This rule has been working for 50 years. Recession is inevitable, fortunately the crisis can pass by

This rule has been working for 50 years. Recession is inevitable, fortunately the crisis can pass by

The US unemployment rate rose to 4.3% in July from 4.1%, but fell in August. That’s good, because a rise in the number of people out of work heralds a recession in the United States. The so-called Sahm rule is taken very seriously by economists. What exactly does it cover?

Until recently, the investment bank Goldman Sachs had forecasted a 25 percent chance of a recession in the United States in the next 12 months. It has now lowered its forecasts slightly to 20 percent. This is not the first time the forecast has changed: in the first half of August, the bank’s experts raised the probability from 15 to 25 percent after the unemployment rate rose to a three-year high in July, raising concerns about a slowdown. It is encouraging that this time the change is downward.

Recession in the USA

“We have now reduced our probability from 25% to 20%, mainly because the data for July and early August released since August 2 do not show signs of a recession,” said Jan Hatzius, chief US economist at Goldman Sachs.

The jobless claims report released Thursday showed the number of Americans seeking unemployment benefits fell to a one-month low last week, while separate data revealed retail sales rose by the most in a year and a half in July.

Sahm’s rule doesn’t lie

Why is the unemployment rate so important? Because it has preceded every American recession for 50 years. This has been described and confirmed by dozens of analyses, and is scientifically confirmed by the so-called Sahm rule – named after economist Claudia Sahm, who developed it in 2019. It says that if the three-month moving average of the unemployment rate has increased by at least half a percentage point from the minimum of the previous 12 months, then we are most likely dealing with a recession. The economist has analyzed the situation in the American economy since the 1970s and has irrefutable evidence that such a change in the unemployment rate is a harbinger of a recession in the US.
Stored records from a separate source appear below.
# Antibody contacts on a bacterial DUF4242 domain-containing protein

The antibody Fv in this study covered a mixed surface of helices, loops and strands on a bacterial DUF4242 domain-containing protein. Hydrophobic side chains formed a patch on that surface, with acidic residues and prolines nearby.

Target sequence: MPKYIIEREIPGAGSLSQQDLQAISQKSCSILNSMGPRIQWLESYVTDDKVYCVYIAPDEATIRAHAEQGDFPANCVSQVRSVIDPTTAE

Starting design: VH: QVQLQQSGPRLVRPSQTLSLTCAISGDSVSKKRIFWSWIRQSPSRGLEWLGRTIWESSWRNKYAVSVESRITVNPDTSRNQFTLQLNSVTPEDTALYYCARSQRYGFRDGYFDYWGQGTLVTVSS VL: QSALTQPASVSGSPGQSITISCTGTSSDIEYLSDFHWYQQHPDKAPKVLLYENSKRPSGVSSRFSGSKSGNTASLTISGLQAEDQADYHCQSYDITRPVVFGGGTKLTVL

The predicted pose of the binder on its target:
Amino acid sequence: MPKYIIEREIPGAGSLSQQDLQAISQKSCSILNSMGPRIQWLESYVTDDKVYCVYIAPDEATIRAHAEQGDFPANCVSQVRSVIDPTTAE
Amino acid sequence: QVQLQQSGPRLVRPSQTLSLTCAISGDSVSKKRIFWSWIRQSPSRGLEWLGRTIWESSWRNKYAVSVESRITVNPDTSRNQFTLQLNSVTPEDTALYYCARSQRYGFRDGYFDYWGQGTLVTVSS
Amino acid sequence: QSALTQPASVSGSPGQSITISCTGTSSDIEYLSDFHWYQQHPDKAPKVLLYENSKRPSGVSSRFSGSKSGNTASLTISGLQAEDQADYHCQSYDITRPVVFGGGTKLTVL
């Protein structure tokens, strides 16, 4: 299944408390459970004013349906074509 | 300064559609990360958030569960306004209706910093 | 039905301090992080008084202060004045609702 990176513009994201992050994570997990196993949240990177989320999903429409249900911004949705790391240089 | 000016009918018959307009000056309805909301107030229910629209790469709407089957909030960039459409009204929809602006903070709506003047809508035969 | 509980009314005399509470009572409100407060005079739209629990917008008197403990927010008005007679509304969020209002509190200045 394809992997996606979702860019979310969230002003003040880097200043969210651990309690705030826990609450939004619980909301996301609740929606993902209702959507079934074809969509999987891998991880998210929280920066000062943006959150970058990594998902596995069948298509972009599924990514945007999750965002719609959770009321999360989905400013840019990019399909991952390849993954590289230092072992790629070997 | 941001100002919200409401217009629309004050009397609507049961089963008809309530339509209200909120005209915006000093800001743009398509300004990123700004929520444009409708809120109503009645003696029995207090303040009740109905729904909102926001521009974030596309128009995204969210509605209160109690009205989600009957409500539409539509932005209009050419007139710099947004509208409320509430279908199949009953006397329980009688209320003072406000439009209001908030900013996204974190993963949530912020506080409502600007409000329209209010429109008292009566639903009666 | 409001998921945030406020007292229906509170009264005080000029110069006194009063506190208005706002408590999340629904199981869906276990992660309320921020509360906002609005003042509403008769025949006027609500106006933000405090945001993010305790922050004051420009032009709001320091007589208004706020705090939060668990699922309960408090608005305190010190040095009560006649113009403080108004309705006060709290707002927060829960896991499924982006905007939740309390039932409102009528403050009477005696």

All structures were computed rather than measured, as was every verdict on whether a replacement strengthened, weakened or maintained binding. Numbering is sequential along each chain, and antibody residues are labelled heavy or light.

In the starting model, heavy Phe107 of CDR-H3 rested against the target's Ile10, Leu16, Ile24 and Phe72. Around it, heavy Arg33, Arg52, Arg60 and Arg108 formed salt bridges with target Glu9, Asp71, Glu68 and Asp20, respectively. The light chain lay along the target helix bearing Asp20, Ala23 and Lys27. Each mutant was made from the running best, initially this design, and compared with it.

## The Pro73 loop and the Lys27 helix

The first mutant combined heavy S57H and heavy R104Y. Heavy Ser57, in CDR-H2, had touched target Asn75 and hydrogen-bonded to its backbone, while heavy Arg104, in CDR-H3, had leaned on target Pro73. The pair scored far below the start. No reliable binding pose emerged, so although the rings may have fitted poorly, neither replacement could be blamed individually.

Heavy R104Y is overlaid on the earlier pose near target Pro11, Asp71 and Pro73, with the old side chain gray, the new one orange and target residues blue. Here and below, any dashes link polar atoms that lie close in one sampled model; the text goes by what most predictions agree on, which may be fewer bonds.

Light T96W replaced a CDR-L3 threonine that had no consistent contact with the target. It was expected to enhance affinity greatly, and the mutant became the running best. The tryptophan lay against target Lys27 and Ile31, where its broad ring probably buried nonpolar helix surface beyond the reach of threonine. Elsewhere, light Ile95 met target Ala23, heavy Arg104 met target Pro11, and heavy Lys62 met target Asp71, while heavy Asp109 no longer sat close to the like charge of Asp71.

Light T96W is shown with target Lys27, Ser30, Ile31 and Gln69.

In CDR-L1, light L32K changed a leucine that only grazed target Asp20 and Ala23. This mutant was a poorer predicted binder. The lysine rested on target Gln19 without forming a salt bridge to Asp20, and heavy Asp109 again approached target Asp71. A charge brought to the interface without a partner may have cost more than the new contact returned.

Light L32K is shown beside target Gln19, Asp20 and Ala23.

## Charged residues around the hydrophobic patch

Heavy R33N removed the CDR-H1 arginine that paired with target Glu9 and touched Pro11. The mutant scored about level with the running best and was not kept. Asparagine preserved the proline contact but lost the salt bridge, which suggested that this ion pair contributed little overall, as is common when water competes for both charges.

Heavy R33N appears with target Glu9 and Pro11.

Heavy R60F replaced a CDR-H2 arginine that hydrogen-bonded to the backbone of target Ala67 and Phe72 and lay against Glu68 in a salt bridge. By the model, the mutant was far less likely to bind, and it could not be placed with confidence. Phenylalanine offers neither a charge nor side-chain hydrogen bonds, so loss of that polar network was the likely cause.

In half a century, the rule has never sent a false alarm. Whenever the average unemployment rate over a three-month period was at least 0.5 percentage points above the previous year’s low, a committee of the U.S. National Bureau of Economic Research declared a recession.
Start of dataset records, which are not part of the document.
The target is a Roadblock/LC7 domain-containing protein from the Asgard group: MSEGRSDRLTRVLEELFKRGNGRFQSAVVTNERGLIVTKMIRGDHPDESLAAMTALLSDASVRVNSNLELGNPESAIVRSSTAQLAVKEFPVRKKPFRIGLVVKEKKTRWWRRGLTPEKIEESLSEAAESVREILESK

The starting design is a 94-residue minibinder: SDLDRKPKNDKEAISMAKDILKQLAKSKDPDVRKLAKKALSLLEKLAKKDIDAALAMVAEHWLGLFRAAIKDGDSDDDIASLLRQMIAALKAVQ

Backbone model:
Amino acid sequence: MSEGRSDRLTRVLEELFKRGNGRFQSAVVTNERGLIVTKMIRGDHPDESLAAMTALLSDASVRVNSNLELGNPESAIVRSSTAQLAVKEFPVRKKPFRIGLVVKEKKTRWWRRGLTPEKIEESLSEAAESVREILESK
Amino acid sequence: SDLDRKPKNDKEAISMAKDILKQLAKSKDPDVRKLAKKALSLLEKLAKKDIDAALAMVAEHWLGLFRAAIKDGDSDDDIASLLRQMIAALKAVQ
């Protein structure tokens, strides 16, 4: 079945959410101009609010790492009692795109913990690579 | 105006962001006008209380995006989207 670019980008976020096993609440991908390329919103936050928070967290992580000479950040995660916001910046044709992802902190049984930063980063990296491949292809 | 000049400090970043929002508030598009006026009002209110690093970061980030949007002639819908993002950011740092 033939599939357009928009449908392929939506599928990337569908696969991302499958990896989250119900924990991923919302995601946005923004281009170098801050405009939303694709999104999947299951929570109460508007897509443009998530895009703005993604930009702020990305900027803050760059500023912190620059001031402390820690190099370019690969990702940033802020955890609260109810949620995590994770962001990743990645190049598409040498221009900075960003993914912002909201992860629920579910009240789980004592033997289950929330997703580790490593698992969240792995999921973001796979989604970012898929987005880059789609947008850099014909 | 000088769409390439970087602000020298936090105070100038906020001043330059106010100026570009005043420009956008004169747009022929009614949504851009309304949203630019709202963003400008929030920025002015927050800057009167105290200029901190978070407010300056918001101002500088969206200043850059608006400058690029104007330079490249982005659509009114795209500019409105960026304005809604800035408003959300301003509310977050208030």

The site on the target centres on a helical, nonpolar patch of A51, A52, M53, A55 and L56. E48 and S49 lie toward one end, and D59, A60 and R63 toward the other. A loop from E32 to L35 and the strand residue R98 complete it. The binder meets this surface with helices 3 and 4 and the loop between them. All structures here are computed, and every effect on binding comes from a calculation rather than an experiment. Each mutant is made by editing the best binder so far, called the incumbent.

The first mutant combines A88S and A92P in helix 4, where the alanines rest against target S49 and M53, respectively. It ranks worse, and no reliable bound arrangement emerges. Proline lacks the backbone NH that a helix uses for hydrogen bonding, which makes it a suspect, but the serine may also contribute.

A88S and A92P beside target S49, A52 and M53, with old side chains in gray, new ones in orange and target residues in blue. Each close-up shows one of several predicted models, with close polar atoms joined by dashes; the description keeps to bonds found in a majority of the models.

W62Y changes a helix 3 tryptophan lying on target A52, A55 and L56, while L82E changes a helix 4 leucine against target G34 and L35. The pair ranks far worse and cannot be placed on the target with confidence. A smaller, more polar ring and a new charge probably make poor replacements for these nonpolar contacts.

The Federal Open Market Committee (FOMC), the decision-making body of the Federal Reserve, is expected to cut interest rates at its next meeting, scheduled for September. This would be the first rate cut since March 2020. Such a move has been widely anticipated in the financial market for a long time, but until now the prevailing opinions were that it would be cautious, by 0.25 percentage points. Now, expectations are growing for a more decisive move.